6 thoughts on “Remembering 9/11 NEWSWIRE

  1. The one important thing is that trains everywhere kept running and getting people where they needed to go when all the planes were grounded. It’s good to have different options when anything happens, from bad weather to a trajedy like this terrible event in our history.

  2. WOW! 16 years later, and many of us remember where we were and what we were doing at that time…[Akin to the similar thoughts, and feelings when we watched, or learned of the JFK’s assassination, on Nov. 23,1963.]

  3. Since the advent of the smartphone and social media, journalism, as we once knew it, has died. Having the correct emoji has become more important than correct grammar..

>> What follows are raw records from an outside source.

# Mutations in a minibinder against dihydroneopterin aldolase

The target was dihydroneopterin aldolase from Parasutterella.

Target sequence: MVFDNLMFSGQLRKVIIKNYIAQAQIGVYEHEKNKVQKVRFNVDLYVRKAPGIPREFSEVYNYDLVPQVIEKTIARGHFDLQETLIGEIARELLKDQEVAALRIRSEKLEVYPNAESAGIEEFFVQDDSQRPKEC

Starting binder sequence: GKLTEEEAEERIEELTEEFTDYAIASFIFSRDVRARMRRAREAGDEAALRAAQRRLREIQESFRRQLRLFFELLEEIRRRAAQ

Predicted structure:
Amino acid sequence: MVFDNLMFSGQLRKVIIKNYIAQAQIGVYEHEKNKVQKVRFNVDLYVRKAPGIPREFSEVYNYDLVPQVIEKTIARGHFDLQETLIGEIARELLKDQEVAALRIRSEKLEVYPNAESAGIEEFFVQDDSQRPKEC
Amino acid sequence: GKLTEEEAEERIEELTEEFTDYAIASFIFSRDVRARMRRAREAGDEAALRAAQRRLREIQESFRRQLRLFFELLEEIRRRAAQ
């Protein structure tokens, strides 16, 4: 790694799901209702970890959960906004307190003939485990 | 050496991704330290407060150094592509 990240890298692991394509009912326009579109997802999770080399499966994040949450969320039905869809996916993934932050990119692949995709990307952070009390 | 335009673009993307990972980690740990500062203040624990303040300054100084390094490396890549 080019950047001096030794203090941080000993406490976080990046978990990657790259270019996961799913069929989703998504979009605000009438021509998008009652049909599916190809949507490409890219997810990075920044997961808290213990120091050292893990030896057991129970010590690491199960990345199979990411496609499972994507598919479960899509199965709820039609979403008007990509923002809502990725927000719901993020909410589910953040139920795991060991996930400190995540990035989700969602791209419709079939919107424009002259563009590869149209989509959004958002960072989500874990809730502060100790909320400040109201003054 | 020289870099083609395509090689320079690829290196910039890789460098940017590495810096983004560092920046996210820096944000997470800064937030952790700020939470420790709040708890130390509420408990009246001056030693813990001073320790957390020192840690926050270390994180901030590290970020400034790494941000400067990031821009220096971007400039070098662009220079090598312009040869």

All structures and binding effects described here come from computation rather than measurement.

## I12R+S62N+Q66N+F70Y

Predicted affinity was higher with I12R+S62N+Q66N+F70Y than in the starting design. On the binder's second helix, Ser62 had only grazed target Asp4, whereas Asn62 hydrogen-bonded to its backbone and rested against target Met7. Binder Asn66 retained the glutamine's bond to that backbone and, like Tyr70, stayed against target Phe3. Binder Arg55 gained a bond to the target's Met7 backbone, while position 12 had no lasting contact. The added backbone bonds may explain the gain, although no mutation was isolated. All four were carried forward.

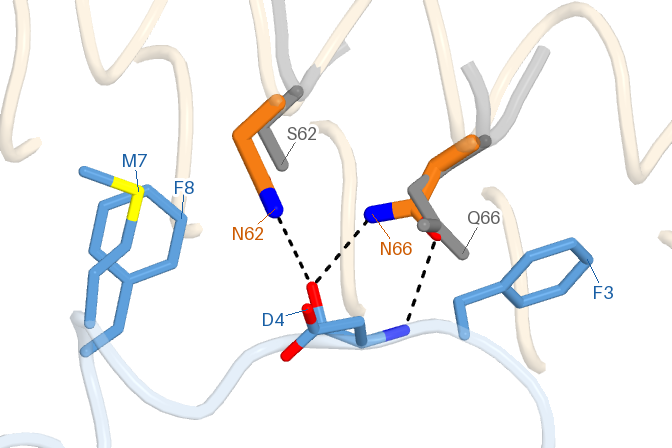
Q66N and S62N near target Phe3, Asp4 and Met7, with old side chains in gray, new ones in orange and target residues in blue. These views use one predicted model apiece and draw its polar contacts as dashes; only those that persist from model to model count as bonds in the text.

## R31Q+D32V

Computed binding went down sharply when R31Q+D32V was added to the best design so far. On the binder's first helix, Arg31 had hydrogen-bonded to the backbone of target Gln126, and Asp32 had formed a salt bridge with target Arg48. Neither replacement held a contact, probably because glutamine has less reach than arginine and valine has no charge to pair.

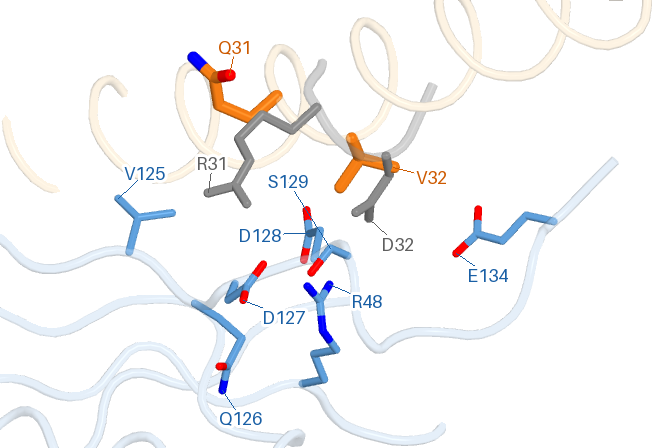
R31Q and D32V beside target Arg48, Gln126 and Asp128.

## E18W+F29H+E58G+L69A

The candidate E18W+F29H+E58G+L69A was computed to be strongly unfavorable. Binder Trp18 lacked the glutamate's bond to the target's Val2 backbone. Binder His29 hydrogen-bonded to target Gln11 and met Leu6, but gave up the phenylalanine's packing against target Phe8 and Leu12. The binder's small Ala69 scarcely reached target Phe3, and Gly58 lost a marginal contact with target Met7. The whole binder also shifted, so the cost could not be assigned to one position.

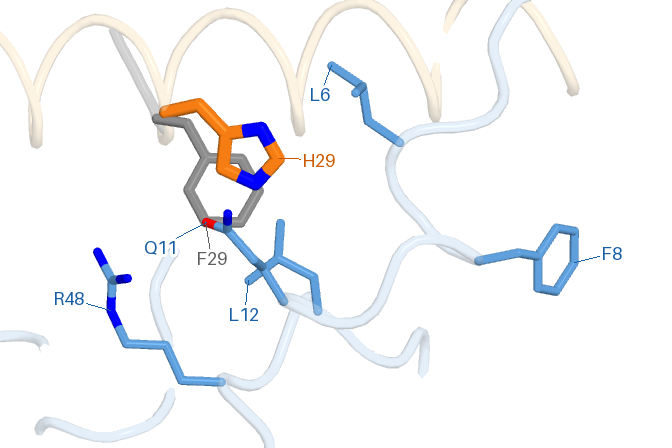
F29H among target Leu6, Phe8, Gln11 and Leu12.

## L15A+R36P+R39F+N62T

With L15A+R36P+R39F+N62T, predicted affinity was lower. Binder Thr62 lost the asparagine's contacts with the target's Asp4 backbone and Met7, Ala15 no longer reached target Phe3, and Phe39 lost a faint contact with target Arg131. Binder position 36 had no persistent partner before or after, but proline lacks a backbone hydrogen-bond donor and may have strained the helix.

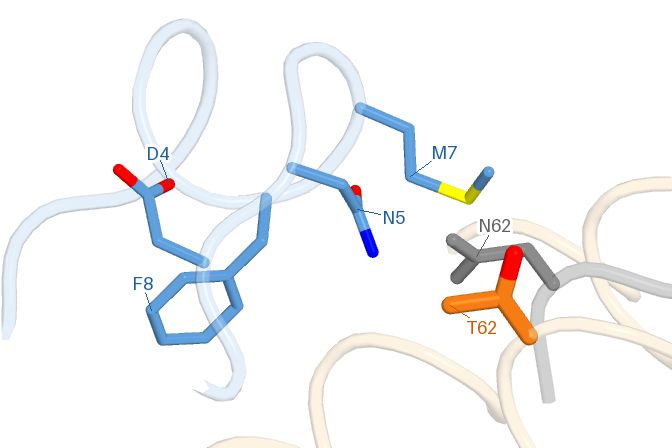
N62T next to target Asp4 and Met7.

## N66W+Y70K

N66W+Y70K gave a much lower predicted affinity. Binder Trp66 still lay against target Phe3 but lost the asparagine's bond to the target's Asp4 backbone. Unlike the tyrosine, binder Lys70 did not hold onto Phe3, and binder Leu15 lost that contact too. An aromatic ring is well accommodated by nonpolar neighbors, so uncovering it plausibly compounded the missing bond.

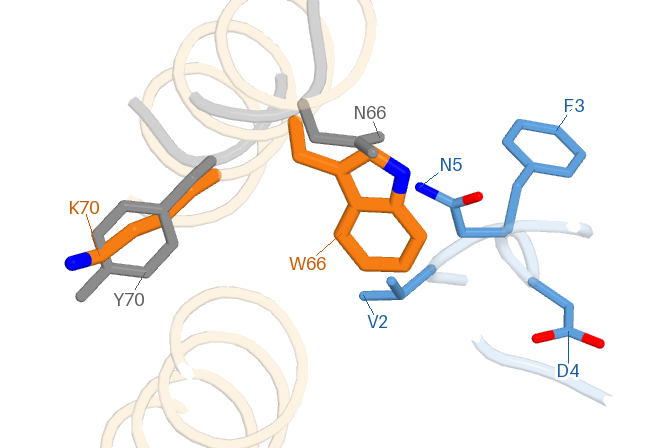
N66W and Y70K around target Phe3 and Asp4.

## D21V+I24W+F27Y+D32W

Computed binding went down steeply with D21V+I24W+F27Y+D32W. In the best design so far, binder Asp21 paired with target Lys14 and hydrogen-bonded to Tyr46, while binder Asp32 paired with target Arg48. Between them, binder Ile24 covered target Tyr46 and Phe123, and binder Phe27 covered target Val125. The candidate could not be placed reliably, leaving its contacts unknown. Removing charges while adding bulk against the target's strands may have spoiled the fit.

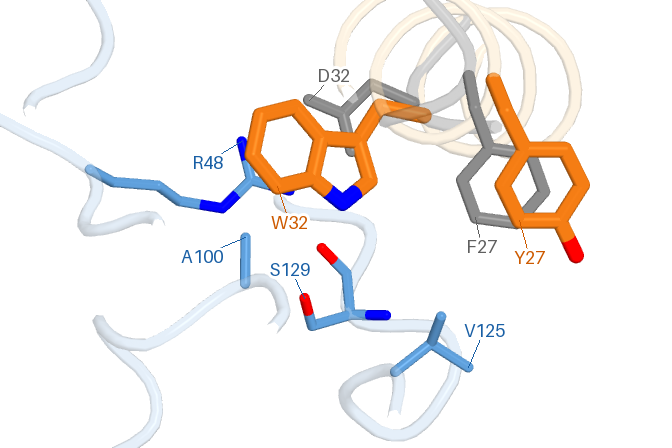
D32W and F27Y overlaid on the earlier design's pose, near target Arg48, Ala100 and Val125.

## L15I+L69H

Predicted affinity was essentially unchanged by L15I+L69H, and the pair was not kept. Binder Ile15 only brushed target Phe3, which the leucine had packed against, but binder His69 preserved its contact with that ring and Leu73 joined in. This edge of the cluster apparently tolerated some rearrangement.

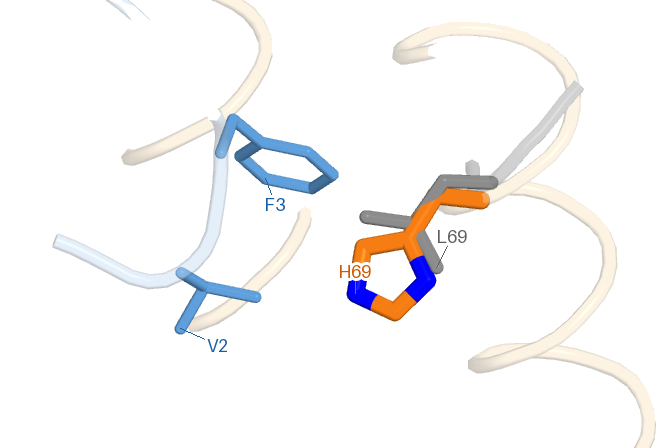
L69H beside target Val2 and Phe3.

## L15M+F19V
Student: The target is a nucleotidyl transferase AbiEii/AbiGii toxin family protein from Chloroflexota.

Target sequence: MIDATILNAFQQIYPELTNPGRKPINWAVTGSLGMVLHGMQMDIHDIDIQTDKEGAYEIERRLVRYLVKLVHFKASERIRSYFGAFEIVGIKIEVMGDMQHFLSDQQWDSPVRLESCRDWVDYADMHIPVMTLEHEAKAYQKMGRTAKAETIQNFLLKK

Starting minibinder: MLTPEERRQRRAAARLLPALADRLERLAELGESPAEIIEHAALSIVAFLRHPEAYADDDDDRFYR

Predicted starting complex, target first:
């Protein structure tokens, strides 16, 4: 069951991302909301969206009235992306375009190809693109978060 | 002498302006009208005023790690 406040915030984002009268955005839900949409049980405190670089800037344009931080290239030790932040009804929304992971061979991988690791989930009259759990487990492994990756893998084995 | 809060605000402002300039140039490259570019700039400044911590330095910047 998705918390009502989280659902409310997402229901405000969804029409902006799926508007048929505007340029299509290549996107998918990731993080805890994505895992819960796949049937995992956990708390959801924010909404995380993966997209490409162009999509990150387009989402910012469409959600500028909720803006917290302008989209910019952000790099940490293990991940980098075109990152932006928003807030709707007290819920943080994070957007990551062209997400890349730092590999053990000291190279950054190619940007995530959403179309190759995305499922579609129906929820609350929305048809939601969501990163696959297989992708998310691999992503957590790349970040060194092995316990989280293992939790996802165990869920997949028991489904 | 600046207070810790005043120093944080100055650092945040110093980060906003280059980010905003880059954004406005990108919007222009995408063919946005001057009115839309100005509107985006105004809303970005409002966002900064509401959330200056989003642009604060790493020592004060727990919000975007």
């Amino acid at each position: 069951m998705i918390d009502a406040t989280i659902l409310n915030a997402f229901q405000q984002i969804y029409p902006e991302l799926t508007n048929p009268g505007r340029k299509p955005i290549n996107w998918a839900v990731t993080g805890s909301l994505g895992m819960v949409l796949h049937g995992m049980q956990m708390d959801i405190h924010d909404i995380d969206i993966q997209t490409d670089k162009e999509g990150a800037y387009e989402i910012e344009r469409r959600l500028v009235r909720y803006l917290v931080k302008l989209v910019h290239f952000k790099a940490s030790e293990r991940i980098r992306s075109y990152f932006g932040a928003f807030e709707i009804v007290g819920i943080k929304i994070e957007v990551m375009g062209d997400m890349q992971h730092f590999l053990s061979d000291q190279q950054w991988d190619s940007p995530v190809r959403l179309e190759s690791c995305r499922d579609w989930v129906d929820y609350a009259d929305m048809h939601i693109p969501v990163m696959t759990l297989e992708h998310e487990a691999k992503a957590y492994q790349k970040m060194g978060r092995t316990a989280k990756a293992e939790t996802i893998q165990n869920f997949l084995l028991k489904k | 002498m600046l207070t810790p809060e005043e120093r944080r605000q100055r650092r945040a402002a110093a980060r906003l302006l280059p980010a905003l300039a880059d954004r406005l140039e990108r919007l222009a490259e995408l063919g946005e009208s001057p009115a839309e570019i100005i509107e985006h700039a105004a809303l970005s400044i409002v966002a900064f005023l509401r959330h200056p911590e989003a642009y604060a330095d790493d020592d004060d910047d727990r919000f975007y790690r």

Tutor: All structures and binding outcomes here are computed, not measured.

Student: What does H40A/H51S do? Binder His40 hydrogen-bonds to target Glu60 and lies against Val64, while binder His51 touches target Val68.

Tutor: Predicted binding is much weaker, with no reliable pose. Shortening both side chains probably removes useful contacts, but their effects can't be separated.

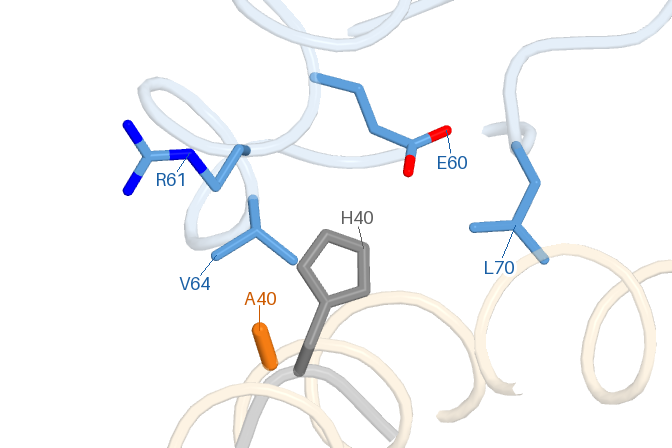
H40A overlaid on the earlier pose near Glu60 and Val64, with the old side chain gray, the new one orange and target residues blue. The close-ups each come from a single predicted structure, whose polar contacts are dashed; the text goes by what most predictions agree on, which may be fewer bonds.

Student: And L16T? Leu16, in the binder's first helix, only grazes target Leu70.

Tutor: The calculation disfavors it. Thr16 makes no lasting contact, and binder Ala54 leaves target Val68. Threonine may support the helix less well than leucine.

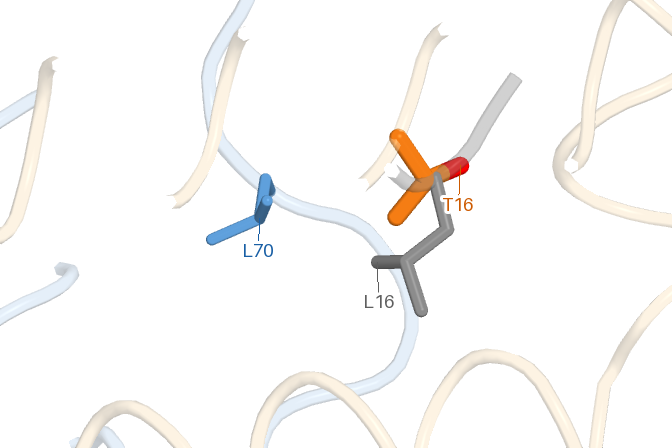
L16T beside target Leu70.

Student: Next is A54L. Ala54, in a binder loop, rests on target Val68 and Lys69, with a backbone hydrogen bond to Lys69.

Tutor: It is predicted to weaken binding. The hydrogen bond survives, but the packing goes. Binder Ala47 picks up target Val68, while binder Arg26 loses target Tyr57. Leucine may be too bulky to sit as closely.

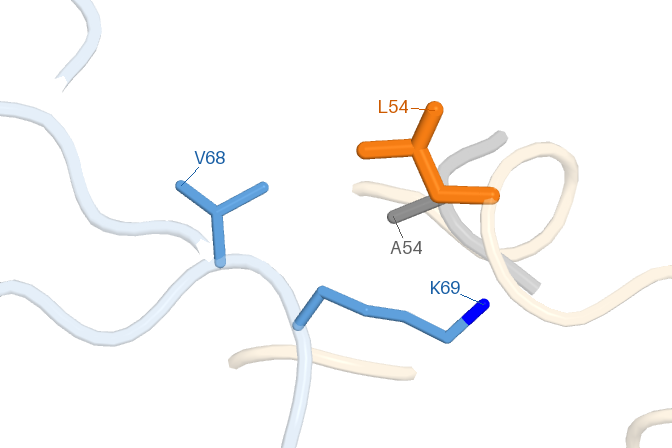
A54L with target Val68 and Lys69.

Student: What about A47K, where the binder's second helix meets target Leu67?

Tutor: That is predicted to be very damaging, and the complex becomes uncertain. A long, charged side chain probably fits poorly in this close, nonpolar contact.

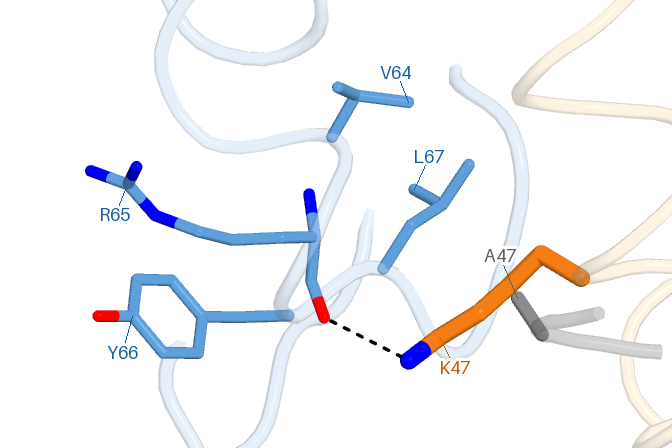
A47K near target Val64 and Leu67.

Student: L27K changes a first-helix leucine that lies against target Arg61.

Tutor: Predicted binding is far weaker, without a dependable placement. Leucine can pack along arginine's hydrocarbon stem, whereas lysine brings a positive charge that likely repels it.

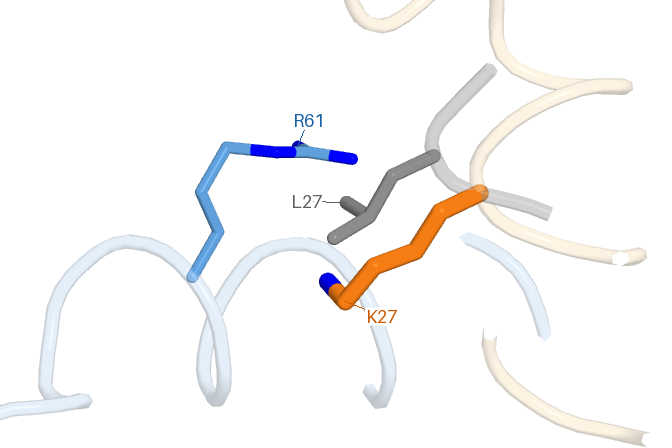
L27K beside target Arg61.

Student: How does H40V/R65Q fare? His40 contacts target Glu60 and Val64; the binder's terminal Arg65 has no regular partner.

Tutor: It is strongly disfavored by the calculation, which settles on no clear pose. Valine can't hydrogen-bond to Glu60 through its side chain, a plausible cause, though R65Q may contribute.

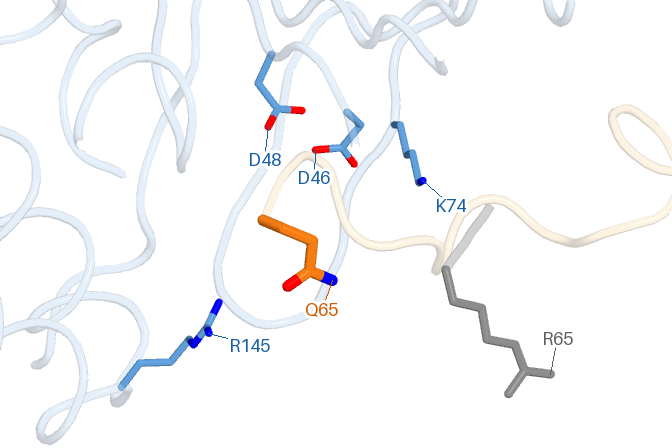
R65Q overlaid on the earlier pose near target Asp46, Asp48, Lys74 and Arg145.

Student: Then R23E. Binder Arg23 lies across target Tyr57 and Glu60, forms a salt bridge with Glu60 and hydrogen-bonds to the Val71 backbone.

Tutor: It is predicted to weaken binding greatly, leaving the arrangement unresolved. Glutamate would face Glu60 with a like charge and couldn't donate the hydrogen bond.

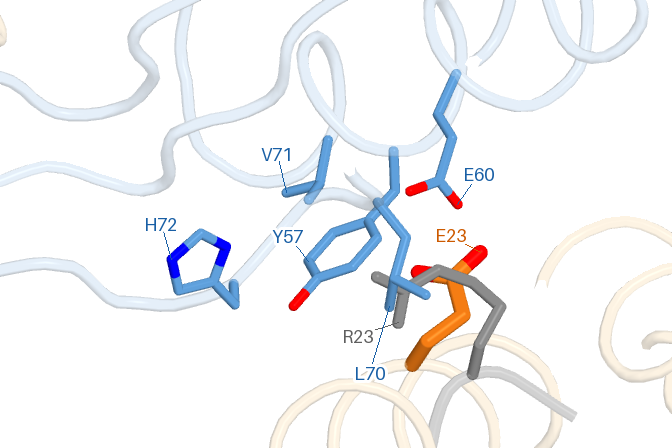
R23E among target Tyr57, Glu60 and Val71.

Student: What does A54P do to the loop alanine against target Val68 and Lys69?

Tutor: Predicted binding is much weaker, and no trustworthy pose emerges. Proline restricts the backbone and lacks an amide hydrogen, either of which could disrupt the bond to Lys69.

  4. What a horrible day that was! I was at home, waiting to go to work, saw the report of the first airplane’s having crashed into a tower, and thought that it was an accident. But, when I saw the second airplane go into its tower, I knew that it was an attack.

    I have a question: do the writers of these Newswire accounts re-read their accounts before posting them? I quote “…Hoboken bound train — after managers was decided to keep it there and not run it,….” This is not even the work of someone in junior high school. Or, was in junior high school back when I was in public schooling.